(l to r) Top Doris Day in The Doris Day Show; Andrew Duggan, Wayne Maunder, and James Stacy in Lancer;
Middle: Diahann Carroll and Marc Copage in Julia; Phyllis Diller in The Beautiful Phyllis Diller Show;
Bottom: Robert Morse in That’s Life; Otis Young and Don Murray in The Outcast
Hirschfeld captioned this work “Some of the new shows scheduled (between commercials) for this fall on your groan box.” In the era before cable television, the new television season on the three networks were subjects of great anticipation. The television mirrored the theater season in that it ran from September to the end of May, only the networks would then repeat the shows (commonly referred to as “reruns”) over the summer.
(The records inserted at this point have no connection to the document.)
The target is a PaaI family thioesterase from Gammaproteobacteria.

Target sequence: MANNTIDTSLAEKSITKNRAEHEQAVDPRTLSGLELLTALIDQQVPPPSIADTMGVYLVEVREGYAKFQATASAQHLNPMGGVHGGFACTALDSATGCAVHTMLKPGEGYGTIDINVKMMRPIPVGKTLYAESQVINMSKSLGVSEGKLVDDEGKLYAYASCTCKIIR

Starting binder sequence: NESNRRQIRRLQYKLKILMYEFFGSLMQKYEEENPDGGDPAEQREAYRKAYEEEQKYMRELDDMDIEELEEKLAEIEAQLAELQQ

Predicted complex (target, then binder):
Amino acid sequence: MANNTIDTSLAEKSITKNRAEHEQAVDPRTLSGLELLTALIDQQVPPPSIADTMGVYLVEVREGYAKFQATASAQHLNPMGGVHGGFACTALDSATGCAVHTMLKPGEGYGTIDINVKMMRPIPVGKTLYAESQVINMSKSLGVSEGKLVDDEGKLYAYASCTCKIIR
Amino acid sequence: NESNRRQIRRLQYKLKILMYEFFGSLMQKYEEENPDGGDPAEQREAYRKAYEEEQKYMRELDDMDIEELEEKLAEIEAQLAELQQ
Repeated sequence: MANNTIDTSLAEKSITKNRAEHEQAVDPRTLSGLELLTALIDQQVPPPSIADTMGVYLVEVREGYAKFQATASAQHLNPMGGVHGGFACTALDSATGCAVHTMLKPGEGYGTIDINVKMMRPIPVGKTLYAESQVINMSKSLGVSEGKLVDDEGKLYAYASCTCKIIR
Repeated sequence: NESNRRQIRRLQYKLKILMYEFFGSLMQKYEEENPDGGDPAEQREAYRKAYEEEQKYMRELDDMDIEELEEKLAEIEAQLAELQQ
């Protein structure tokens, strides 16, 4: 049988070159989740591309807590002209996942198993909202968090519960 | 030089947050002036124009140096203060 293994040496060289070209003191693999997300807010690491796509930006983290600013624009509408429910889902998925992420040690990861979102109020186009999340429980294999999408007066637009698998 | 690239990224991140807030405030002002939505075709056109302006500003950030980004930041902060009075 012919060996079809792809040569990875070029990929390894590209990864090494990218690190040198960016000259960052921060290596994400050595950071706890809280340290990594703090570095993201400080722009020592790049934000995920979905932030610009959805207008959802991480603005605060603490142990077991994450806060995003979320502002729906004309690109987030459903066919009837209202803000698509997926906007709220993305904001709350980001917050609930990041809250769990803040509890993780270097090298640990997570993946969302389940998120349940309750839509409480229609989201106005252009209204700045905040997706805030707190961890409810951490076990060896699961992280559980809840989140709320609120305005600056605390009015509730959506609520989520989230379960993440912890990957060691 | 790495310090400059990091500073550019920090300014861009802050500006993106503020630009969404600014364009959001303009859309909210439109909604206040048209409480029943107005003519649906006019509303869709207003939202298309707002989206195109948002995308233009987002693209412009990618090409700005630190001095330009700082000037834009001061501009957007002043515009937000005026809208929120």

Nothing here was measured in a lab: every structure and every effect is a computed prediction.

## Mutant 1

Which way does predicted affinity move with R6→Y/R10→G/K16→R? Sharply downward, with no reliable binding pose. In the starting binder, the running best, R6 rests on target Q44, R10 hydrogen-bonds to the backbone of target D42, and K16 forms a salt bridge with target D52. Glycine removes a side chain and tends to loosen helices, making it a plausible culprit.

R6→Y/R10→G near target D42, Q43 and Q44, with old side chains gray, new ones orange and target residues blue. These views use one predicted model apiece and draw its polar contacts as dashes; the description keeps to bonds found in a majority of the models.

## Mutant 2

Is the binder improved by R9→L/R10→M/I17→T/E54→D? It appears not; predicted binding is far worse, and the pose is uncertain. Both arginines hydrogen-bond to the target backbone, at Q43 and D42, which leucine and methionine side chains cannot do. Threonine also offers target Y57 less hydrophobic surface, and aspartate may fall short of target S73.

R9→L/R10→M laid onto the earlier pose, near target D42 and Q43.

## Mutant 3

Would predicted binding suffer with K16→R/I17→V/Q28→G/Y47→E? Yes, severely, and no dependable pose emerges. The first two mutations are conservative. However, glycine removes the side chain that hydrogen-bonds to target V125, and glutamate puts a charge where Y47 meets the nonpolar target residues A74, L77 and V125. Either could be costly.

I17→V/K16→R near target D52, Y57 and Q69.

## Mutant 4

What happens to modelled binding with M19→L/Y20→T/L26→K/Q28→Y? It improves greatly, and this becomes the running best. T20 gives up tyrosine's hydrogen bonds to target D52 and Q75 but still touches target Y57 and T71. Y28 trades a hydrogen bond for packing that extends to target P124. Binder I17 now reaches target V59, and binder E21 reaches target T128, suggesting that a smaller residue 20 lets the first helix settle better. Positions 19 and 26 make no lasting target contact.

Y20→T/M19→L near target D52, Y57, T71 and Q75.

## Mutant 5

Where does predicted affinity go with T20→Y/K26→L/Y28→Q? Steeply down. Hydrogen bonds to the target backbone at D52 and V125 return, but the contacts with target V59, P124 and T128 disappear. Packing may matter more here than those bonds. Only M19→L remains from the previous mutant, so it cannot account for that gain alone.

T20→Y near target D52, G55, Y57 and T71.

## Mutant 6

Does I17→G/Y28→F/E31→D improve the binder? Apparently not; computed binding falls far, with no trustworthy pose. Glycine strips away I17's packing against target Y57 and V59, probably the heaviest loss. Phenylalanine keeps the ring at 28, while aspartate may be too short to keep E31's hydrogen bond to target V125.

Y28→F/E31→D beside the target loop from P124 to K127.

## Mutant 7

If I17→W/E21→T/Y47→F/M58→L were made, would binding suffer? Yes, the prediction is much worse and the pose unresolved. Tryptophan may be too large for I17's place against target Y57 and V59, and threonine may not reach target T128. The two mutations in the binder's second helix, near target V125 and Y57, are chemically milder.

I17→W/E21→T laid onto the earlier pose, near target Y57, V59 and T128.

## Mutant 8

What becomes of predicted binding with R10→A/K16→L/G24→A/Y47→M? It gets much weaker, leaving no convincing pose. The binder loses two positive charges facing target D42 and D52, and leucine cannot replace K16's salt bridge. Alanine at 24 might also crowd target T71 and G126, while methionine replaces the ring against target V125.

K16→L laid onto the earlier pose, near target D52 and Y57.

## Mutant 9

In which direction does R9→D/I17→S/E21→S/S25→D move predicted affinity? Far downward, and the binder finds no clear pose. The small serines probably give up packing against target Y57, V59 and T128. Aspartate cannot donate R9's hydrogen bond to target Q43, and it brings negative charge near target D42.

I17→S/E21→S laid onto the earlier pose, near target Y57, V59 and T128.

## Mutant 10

These shows represent their time. The Outcasts was a story of two cowboys, one Black, and one White, who work together even if they aren’t friends, reminiscent of The Defiant Ones. Julia was a groundbreaking series, the first to star a Black woman in a non-stereotypical role, but at the time, some critics thought the show was too apolitical. Gil Scott-Heron’s classic “The Revolution Will Not Be Televised) name checks the series as something you won’t see when the uprising comes. Robert Morse starred in a innovative series that charted the ups and downs of a young couple, in the form of a Broadway-style musical. It was filmed before a live audience and featured new songs, standards, and even pop hits of the day. Despite an Emmy nomination and guest stars that ranged from Liza Minnelli to Sid Caesar it ran only one season. Like the theater, many of these shows had very short runs.
While it only ran for two seasons, Lancer has continued to play role in American culture. The 2019 movie Once Upon a Time in Hollywood incorporates a fictionalized account of the filming of Lancer's pilot episode, with Leonardo DiCaprio appearing as a villain in the episode. Additional scenes are featured in the film’s novelization.